You have 7 days and 4 portraits what are the options for the time spent on each portrait?

What is the pay-off for each extra day spent on a portrait?

Thanks for your reply. For the portraits you have to spend at least one day on each one but can't spend more than 4 on any one (otherwise you can't spend at least one day on each one!) There are no other time restrictions.

The payoffs are similar (but not identical) to those I wrote for portrait one.

Reply 4

BrightStarXXXpa

Original post by ghostwalker

Does it need to be a dynamic programming model?

I can see a 0-1 integer programming model.

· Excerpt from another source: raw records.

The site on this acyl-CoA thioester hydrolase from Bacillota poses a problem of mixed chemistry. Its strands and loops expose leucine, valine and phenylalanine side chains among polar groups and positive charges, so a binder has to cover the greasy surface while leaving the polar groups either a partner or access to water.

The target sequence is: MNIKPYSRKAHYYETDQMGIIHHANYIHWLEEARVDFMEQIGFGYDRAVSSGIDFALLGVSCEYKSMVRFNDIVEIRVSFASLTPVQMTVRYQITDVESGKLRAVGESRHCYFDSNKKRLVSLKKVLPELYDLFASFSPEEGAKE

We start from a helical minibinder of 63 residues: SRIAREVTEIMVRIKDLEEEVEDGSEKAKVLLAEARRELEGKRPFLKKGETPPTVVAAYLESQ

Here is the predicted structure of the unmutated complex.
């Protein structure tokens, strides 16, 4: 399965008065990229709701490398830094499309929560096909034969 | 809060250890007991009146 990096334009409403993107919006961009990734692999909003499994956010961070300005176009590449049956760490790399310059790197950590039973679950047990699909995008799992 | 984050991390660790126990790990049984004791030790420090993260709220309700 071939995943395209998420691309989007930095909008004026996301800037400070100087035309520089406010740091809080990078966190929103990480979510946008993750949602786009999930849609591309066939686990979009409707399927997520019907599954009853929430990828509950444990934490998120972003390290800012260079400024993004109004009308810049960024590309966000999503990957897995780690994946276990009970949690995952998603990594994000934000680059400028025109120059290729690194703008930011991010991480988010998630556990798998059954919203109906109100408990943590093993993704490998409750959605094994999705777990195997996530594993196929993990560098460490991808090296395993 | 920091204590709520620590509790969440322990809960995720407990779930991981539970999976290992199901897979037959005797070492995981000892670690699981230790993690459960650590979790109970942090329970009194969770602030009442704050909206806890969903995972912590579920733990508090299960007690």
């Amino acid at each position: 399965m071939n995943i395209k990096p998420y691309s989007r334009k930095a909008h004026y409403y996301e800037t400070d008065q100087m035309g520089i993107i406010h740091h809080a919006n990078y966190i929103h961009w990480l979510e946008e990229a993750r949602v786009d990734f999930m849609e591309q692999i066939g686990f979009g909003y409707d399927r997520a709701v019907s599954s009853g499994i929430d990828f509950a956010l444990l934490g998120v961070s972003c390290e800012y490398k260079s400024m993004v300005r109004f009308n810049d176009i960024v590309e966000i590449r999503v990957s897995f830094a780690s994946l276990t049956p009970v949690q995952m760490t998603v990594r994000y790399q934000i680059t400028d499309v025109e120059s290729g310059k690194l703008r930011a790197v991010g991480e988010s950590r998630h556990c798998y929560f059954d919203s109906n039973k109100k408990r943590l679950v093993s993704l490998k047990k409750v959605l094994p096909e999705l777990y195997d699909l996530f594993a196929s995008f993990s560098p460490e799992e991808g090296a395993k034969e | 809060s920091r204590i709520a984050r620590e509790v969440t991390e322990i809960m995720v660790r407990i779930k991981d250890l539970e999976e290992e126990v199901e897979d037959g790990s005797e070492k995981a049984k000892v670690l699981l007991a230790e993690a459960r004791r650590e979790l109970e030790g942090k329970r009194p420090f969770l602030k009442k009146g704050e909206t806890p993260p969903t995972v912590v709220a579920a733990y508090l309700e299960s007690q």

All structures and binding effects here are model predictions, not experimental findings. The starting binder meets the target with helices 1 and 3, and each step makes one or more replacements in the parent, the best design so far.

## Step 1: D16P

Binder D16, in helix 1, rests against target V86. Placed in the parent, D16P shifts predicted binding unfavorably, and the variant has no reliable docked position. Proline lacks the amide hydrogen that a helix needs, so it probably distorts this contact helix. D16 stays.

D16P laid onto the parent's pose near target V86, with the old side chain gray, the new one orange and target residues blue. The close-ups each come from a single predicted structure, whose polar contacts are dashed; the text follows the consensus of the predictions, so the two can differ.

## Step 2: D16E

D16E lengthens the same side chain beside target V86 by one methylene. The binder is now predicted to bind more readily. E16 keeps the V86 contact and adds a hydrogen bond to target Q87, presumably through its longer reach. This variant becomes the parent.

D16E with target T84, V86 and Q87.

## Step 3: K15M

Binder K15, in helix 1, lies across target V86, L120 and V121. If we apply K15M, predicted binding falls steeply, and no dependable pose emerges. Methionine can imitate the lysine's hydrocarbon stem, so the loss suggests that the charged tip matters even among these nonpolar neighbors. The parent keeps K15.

Can you give me a hint? I can't see anything that's not very complicated..

Reply 5

ghostwalker

Original post by BrightStarXXXpa

Can you give me a hint? I can't see anything that's not very complicated..

It's not complicated, but does involve a lot of variables, and constraints (would suit a computer).

For the j'th day's effort on painting i, we assign the variable

x_{ij}

which will take values in

\{0,1\}

depending on whether we don't, or do, work the j'th day on painting i.

Since there are 4 paintings and we can spend up to 4 days on any one, we have a total of 16 variables.

Object function and all except one of the sets of contraints are straight forward.
The only "interesting" set is how to ensure that you can't do, for example, work day 3 of a particular painting, if you haven't worked day 1 and day 2.
I'll let you discover a method (it is simple), but can post further on that if you need. There's a hint in the spoiler.

Spoiler

Edit: For a dynamic programming method, follow msmith2512, and there is a good example here.

(edited 11 years ago)

Reply 6

msmith2512

Original post by BrightStarXXXpa

These weren't questions - I had read your post. They are hints at how to think about doing the question. The key to this problem is understanding the benefit to the artist of doing each extra days work on a painting - possibly at the expense of working on a different portrait.

Of course the playoffs are similar but different. The whole point of the question is to work out the most advantageous order to utilise these similar but different payoffs.